(Records for this exercise)

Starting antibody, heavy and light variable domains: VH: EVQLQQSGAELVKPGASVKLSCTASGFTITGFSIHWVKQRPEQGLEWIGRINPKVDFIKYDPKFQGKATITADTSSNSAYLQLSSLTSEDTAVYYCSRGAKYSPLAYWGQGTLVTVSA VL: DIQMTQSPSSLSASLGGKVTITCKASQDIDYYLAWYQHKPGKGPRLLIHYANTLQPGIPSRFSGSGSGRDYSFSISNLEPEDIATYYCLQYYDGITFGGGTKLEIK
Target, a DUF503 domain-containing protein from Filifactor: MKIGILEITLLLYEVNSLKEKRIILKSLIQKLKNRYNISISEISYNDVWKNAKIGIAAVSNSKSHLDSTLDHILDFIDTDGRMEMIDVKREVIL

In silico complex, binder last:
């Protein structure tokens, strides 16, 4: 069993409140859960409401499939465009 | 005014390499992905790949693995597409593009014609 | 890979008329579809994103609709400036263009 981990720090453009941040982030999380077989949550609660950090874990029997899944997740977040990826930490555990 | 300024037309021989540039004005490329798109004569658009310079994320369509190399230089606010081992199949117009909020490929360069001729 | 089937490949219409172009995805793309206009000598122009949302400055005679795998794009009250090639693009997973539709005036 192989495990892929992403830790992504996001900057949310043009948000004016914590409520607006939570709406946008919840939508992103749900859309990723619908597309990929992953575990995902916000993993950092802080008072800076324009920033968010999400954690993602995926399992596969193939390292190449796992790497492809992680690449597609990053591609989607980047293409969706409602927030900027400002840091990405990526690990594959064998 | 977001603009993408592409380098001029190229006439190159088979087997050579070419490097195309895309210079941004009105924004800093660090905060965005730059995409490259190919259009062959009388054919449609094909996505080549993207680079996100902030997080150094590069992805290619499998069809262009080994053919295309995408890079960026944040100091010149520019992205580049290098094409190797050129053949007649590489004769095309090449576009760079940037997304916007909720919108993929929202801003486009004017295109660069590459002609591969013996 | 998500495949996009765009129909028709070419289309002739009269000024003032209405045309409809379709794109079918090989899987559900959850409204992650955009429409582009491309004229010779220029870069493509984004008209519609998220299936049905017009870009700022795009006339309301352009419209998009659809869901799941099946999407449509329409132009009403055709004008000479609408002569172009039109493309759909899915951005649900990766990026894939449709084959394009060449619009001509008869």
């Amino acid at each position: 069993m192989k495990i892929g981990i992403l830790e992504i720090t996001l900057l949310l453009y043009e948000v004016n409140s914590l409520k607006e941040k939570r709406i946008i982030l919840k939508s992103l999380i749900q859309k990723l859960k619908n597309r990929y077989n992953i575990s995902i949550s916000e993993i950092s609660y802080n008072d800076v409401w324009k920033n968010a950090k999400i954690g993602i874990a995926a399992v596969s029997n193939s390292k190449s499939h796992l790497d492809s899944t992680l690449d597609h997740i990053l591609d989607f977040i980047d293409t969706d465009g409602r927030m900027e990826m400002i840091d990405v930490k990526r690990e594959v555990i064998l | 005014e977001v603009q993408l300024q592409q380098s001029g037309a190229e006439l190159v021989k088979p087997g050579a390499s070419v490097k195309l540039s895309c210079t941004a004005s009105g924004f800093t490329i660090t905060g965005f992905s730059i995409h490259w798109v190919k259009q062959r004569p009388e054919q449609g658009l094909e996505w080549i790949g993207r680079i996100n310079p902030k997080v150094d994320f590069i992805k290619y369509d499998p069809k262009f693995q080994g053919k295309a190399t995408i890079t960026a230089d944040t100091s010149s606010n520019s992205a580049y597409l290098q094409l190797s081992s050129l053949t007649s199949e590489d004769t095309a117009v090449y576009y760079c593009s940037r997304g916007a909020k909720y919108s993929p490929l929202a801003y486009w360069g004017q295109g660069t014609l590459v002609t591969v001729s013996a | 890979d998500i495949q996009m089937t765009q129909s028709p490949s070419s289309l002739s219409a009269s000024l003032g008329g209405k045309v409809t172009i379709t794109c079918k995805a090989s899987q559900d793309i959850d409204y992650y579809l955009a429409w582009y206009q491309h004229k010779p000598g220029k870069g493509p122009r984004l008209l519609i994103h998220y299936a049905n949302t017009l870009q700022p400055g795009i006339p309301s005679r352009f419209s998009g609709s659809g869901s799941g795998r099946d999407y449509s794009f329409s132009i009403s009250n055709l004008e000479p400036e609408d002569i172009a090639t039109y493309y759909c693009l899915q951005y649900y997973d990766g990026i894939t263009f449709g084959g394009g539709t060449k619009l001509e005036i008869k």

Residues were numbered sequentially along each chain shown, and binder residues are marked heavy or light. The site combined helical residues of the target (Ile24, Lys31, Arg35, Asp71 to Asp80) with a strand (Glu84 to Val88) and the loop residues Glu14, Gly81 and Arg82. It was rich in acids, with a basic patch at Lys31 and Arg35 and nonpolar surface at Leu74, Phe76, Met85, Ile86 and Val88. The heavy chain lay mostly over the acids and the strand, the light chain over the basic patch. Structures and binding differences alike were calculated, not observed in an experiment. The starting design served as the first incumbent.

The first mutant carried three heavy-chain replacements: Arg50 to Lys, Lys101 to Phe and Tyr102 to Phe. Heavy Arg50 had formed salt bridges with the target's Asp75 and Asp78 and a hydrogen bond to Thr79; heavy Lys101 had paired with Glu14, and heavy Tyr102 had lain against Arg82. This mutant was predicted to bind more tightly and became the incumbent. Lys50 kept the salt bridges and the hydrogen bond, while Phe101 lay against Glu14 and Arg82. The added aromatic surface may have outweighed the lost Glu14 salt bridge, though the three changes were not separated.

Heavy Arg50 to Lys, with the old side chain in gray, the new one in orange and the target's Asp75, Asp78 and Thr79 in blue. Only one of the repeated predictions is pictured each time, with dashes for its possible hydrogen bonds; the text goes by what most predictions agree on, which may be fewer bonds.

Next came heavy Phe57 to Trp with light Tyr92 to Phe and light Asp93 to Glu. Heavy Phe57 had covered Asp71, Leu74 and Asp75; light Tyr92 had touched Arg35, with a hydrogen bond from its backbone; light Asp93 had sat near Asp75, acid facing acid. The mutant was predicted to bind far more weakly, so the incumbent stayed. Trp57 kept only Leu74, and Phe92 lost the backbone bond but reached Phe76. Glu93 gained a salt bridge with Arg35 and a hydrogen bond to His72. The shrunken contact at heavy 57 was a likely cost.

(End Records for this exercise)

> [Task to carry out]: Only the lines holding "bridge" are wanted, so copy each of them from the material.

> [Written reply]:
The first mutant carried three heavy-chain replacements: Arg50 to Lys, Lys101 to Phe and Tyr102 to Phe. Heavy Arg50 had formed salt bridges with the target's Asp75 and Asp78 and a hydrogen bond to Thr79; heavy Lys101 had paired with Glu14, and heavy Tyr102 had lain against Arg82. This mutant was predicted to bind more tightly and became the incumbent. Lys50 kept the salt bridges and the hydrogen bond, while Phe101 lay against Glu14 and Arg82. The added aromatic surface may have outweighed the lost Glu14 salt bridge, though the three changes were not separated.
Next came heavy Phe57 to Trp with light Tyr92 to Phe and light Asp93 to Glu. Heavy Phe57 had covered Asp71, Leu74 and Asp75; light Tyr92 had touched Arg35, with a hydrogen bond from its backbone; light Asp93 had sat near Asp75, acid facing acid. The mutant was predicted to bind far more weakly, so the incumbent stayed. Trp57 kept only Leu74, and Phe92 lost the backbone bond but reached Phe76. Glu93 gained a salt bridge with Arg35 and a hydrogen bond to His72. The shrunken contact at heavy 57 was a likely cost.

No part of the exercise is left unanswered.